無自覚に傷つけていたかもしれない、なんて。
一体誰がその事実に耐えられるというのだろう?
ディオスはわずかな間を置いて、
嘲笑を浮かべた。
「はっ、くだらねぇこと抜かしてんじゃねーぞゴミ。戯言ばっか言ってて恥ずかしくねーのか?」
そして近くにいた冒険者から剣をふんだくり、切先を俺へと向ける。
「テメェみたいな裏切り者はギルドに必要ねぇ。というより人間の世界にも要らないと思うぜ俺は。まぁ安心しろよ、元パーティーメンバーであるこの俺が責任を持って始末してやるから。おい誰かアイツを押さえろ」
コツ、とディオスが一歩を踏み出し。
二歩目三歩目を続けて。
ついに俺の前へと立ちはだかった。その間に別の冒険者たちが俺の両腕を押さえつけ、身動きを完全に封じてきた。

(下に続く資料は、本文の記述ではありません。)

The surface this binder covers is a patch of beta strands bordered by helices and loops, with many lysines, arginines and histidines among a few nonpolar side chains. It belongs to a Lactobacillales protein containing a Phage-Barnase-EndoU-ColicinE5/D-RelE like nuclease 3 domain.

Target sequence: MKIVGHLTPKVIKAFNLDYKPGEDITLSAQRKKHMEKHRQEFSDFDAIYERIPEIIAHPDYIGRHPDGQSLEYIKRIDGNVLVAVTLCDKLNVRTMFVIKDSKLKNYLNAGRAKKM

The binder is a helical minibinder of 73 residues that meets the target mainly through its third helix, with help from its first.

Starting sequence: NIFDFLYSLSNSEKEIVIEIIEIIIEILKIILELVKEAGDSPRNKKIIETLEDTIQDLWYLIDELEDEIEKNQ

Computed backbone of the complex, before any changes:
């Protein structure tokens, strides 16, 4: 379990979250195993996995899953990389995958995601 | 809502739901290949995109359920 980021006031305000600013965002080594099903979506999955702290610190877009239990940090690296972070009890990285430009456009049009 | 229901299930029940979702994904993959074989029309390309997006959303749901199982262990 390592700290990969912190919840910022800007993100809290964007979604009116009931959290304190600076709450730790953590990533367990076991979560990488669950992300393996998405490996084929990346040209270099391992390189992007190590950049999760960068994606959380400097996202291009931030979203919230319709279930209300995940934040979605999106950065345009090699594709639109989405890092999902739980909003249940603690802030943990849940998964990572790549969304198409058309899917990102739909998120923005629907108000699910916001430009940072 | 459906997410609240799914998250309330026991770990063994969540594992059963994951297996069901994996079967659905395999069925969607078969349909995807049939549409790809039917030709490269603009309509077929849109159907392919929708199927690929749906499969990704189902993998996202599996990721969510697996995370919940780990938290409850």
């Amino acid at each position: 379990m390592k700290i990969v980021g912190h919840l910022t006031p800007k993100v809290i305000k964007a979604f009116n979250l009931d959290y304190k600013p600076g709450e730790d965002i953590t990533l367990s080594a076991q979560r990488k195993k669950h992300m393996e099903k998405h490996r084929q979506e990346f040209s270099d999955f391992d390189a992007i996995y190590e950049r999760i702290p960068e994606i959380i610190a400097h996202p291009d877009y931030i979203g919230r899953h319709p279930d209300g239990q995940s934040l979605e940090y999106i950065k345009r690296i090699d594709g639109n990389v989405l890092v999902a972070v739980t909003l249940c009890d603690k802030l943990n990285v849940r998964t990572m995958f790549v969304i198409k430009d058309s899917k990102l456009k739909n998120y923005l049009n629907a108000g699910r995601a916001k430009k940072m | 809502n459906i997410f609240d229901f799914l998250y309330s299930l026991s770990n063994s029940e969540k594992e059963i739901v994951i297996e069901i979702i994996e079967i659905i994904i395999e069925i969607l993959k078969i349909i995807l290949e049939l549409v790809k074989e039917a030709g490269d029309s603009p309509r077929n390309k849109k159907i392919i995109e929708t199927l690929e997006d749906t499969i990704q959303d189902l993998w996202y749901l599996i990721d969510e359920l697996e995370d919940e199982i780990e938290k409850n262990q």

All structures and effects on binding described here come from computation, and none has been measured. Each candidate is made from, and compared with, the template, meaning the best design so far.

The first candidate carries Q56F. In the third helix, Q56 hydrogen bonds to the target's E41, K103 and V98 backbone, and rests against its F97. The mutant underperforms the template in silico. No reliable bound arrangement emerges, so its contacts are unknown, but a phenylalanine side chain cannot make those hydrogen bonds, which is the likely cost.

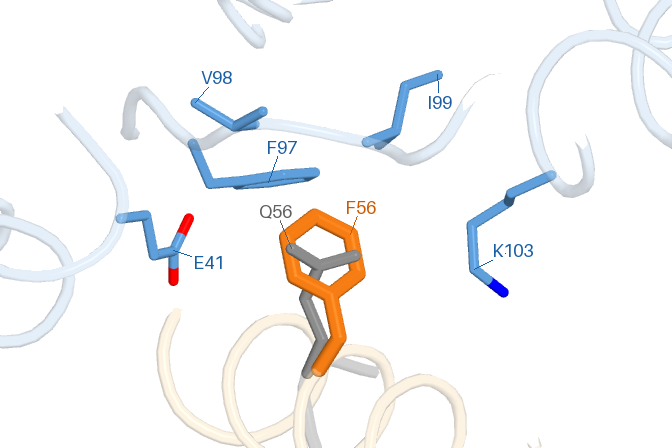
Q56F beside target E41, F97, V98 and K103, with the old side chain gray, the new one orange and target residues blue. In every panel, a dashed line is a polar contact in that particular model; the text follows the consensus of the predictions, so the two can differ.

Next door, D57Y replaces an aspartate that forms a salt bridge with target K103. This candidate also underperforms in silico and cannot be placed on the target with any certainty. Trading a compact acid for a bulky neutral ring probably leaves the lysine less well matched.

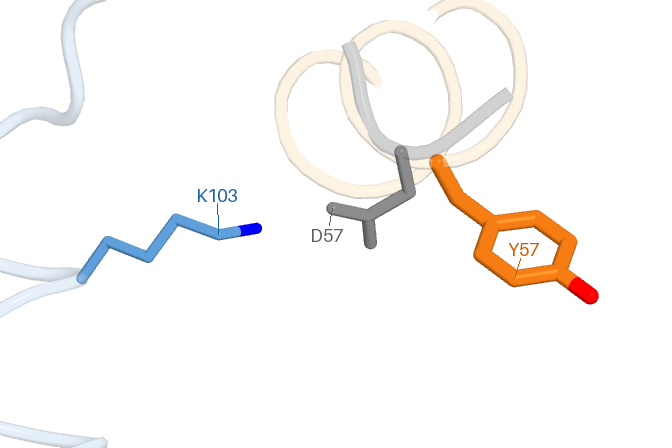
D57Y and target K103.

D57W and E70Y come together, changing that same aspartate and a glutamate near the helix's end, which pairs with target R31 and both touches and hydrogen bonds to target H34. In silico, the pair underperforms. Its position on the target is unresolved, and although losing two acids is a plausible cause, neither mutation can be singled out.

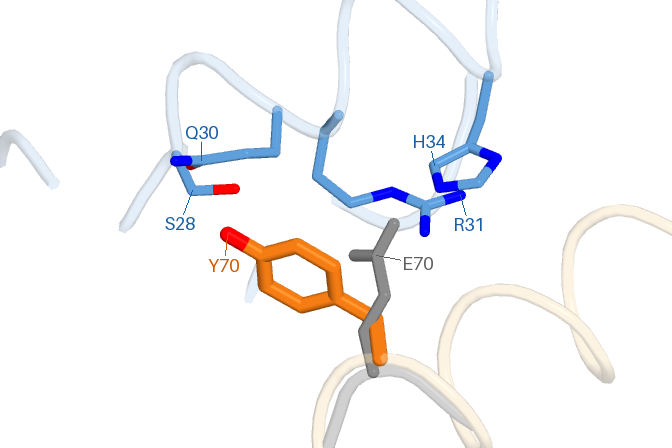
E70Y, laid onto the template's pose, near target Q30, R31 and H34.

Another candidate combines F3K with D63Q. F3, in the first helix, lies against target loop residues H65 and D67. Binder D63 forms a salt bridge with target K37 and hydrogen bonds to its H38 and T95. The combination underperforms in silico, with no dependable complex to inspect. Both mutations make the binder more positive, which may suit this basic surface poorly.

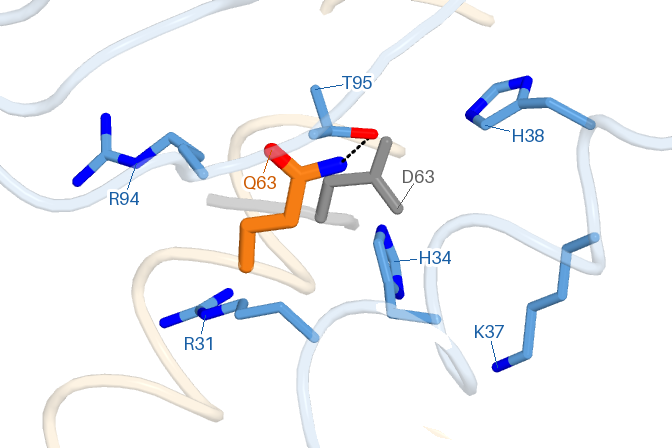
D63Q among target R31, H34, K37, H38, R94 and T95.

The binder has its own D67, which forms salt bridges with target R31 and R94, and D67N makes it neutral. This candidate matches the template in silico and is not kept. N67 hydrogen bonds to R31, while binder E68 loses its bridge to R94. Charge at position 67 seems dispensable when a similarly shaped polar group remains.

ここまで伝わらないのなら仕方がない。わかってもらおうとする方が間違いだと思う。
やられるつもりは毛頭ない。シャーロットやアモネたちへ危害を加えさせないためにも――俺はこの場でこいつらを全員倒さなきゃならない。
拳に力が入る。喉の奥が干ばつのように乾いていく。
この人数差……絶対キツイだろうな。
でもやるしか、ねぇ。
ディオスが剣を振り上げる。幾度となくモンスターを切り裂き、シャーロットの命を奪わんとした誇りの膂力で。
窓から射し込む太陽光に反射する刀身が煌めいた。
「死んでくれ、俺のためにもな」
して、振り下ろされた――、と思ったその瞬間。
「そこまでだ」
低くて圧のある声がギルドに響いた。
剣は俺の額のすぐ上でピタリと止まった。
ディオスを制止したのはゲンゴクだった。
「ディオス、お前たちの気持ちはよくわかる。仲間だと思っていた人間が実はモンスターの味方だったとわかればショックも受けるし不安にもなるだろう。だがこの話は一度俺に預からせてくれないか?」
「……ギルドは冒険者同士の争いに首突っ込まねぇんじゃねーのかよ」
ゲンゴクが仲裁に入ったせいか、俺を押さえ込んでいた連中もその手を放してくる。
「冒険者同士、で済めばの話だ。しかし残念ながら今回の件は内輪ノリで片付けられる話ではない。ローヴェニカ全土……ひいては世界各国の冒険者ギルドの判断も仰がねばならんかもしれない。それともディオス、お前が俺の代わりに理想的で平和的、それでいて合理的な結論を導いてくれるのか?」
「……ちっ、わかったよ」
そう言うとディオスは踵を返し、ギルドから出て行ってしまった。
もちろんわかっている。これは決して『情』などではない。
ゲンゴクが冒険者たちへ周知させるように宣言した。
「冒険者ギルドの規定に基づき――デリータ一行を懲罰委員会にかけることとする!」
――『情』というよりも寧ろ、俺たちを厳正に処罰するための手順にすぎないのだから。